白萋站在窗边,将二人一举一动尽收眼底,听不到说什么,不过看二人最后的场面,定然知道,二人心中已经凭生隔阂,就算秋月再怎么解释,春花肯定不会相信,人心这种东西,一旦有了裂缝,就再也难以愈合。
距离她们更近的北燃一字不落听得清楚,他脸上一绷,眉头一紧,楚白萋就是一个只会哭哭啼啼的小姑娘,现在这二人若真是要针对她,楚白萋孤立无援,就犹如刀俎上的鱼肉,只能任人宰割。
北燃躲起,悄悄回了别院,刚刚跨入小院,就遇到了端着药要进正房的侍卫,他上前将其拦下,接过药碗,推门而入。
顾寒尘依然坐在原地,看着窗外,一枝腊梅印在床框上,犹如一幅活的画,嫩黄的花瓣绽开,花蕊上还沾着雪色,硬朗的细枝,一朵独绽,却是一种肆意奔放的美丽。
“王爷,请用药。”
“去哪了?”顾寒尘没有看他,目光钉在了那朵腊梅上,看起来娇弱纤柔,却能凌寒而立,本是不起眼的一朵,却在此时,成为了众人瞩目的焦点。
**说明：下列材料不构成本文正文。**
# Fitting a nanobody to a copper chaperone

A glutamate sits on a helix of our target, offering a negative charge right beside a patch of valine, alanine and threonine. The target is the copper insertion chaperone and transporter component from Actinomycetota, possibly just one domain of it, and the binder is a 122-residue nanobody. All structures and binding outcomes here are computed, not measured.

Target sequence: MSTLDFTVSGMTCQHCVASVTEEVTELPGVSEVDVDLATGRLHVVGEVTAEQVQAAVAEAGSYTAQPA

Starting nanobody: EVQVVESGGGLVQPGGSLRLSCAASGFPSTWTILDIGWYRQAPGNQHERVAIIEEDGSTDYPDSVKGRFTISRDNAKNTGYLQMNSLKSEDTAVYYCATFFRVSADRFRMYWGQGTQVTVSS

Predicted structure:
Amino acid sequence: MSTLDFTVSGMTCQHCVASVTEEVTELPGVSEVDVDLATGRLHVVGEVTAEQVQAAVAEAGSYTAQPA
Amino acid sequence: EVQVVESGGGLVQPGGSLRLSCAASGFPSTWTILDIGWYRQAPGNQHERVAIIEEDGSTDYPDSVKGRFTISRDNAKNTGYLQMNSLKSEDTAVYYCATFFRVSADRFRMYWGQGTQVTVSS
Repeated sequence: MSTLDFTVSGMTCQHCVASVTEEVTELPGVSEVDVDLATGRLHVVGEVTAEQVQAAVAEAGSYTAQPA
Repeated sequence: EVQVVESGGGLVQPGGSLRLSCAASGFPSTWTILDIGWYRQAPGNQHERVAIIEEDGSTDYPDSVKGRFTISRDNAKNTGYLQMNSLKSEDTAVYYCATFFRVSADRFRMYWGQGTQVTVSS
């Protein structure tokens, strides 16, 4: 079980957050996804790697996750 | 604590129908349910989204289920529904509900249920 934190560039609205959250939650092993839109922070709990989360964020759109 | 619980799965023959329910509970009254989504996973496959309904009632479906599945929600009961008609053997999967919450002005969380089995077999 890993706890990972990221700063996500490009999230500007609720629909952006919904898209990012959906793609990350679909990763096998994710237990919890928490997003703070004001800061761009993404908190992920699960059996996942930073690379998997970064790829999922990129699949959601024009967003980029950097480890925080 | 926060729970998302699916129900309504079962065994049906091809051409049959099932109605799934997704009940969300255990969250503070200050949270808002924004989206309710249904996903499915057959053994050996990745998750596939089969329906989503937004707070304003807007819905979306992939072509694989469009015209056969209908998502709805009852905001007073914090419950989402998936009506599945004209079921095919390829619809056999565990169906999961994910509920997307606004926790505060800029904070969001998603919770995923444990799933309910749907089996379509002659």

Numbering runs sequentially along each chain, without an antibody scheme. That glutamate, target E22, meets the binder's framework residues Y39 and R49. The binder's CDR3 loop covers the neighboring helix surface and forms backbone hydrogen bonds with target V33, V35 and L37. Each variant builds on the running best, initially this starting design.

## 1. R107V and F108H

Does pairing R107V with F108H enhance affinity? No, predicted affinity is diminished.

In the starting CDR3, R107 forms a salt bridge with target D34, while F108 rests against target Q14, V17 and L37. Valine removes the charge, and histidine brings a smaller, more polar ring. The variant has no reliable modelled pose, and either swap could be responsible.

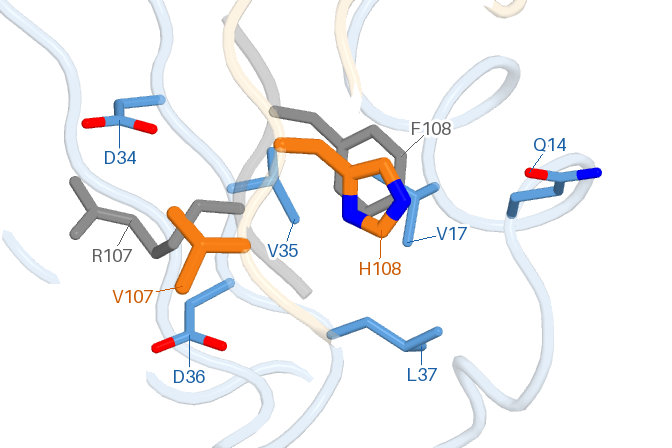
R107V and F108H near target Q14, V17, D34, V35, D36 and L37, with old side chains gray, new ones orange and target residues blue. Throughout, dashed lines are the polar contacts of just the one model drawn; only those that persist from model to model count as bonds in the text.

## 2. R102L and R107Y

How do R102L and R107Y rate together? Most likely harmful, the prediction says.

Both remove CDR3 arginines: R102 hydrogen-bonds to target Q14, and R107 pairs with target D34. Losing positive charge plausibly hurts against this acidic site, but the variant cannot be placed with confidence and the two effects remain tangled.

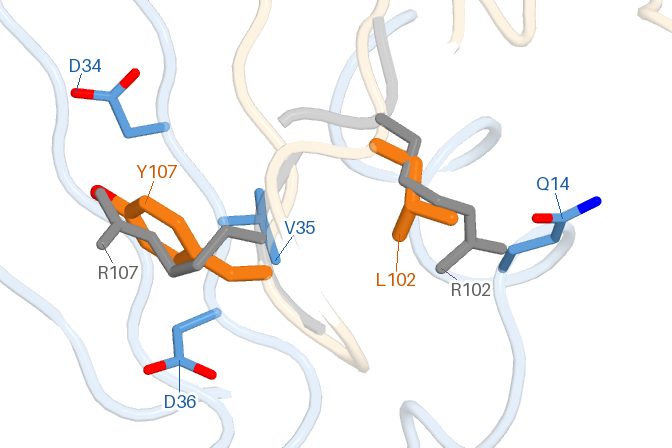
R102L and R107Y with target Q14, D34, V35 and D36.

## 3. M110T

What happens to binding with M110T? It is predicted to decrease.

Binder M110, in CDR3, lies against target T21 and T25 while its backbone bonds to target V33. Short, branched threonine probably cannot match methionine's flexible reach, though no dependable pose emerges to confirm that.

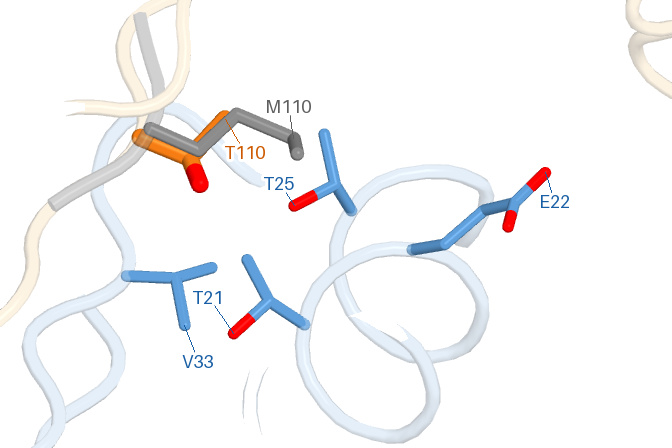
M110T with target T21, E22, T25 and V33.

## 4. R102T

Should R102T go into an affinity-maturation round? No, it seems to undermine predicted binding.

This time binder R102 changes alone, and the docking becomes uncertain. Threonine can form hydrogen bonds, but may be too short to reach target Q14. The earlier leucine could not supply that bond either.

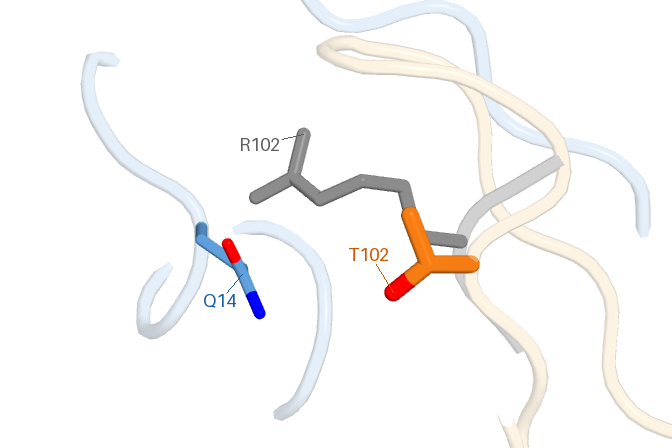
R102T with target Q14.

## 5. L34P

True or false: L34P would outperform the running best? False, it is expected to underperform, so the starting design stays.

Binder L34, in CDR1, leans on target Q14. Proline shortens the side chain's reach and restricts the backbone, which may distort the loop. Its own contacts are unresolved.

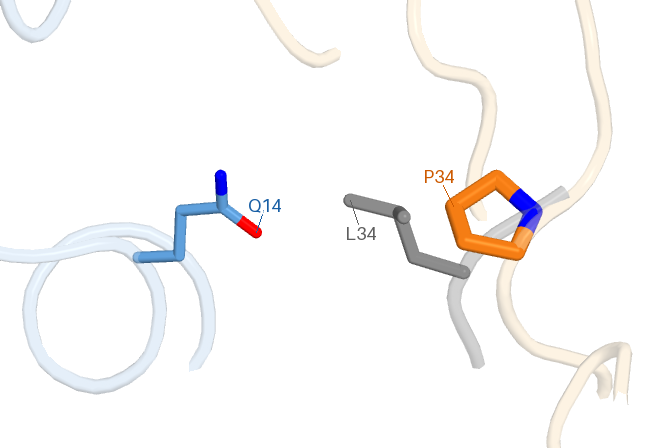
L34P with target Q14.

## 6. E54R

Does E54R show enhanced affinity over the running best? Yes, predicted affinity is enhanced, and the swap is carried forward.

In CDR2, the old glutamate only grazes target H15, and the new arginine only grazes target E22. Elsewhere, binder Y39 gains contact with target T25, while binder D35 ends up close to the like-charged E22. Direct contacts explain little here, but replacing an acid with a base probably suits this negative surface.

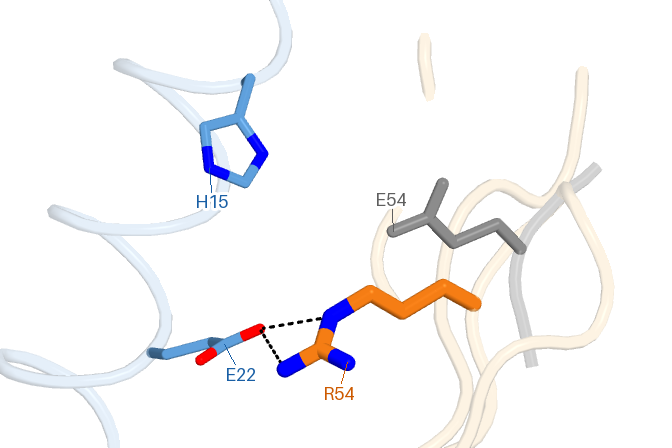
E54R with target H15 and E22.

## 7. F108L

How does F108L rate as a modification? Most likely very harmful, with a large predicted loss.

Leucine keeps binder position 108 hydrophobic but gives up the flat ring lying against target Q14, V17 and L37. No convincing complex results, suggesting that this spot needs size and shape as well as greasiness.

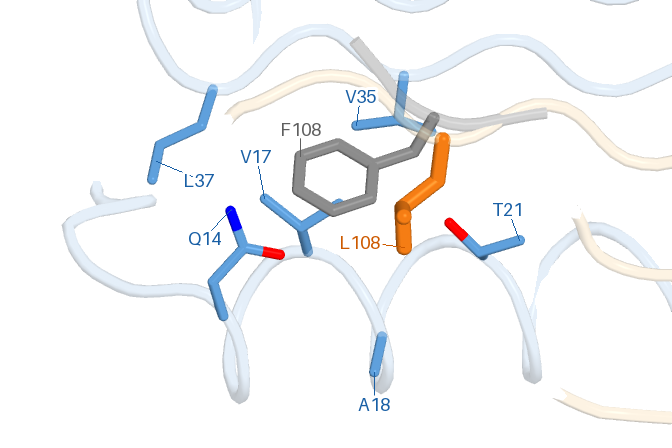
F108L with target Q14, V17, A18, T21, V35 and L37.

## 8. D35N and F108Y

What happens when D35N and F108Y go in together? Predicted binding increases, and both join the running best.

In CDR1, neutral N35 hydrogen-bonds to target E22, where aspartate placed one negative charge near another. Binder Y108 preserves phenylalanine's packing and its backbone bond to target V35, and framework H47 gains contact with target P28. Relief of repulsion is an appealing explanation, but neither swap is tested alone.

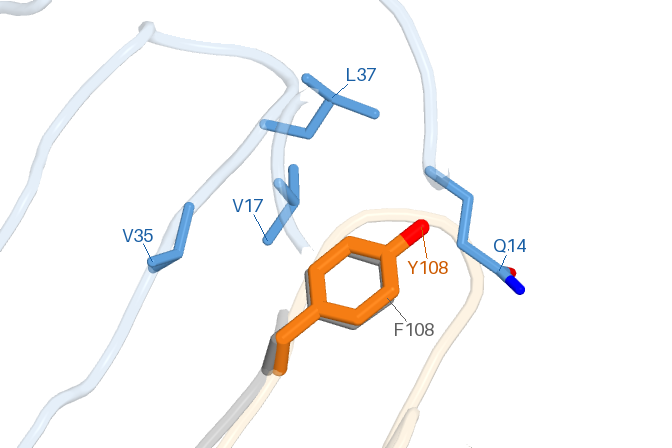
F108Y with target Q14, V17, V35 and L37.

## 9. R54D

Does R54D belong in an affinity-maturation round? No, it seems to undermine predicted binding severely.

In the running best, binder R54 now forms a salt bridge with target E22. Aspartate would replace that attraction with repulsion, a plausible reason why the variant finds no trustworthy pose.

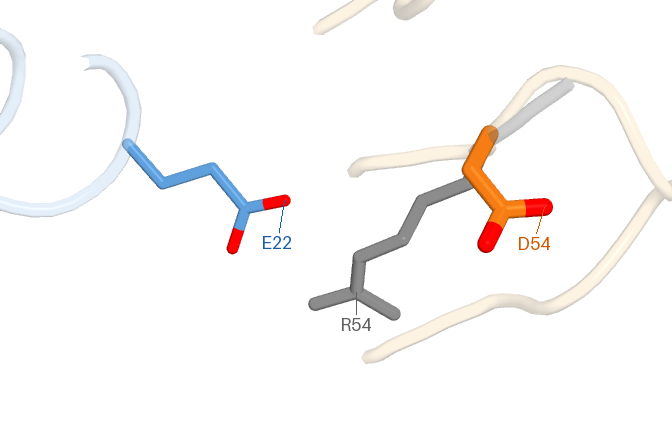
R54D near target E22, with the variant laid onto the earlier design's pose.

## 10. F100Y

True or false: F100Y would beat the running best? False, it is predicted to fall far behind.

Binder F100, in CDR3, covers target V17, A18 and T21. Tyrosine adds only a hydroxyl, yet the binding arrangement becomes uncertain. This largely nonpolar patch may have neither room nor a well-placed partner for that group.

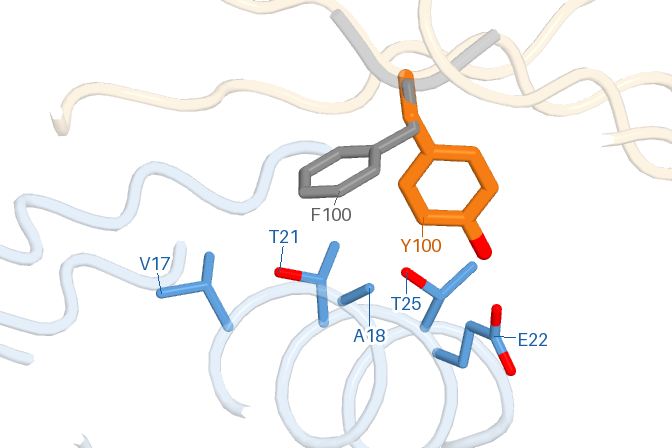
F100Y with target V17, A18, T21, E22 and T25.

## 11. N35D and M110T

北燃有些错愕,他沉默的立在门口,久久不言,顾寒尘推动轮椅转过身,看着北燃,淡淡道:“发梢上粘了一片枯叶。”
北燃几乎本能,听了此话立刻抬手拂过发梢,空无一物。
“去阿湄那里了。”
顾寒尘的话语极为笃定,北燃放下碗,跪在了顾寒尘的面前。
“王爷息怒,属下是担心楚姑娘会有不测。”
“当时,你劝告我说此人有假,今日为何反而担心起她了?”
北燃面露难色,不知如何去说,原先他着实怀疑白萋,看她动机不纯,心术不正,担心她故意借此名号,哄骗顾寒尘,可现在他宁愿楚白萋在这里,省得他在顾寒尘面前遭罪。
“只是王爷寻人多年一直无果,好不容易有点线索,若是断了,岂不可惜。”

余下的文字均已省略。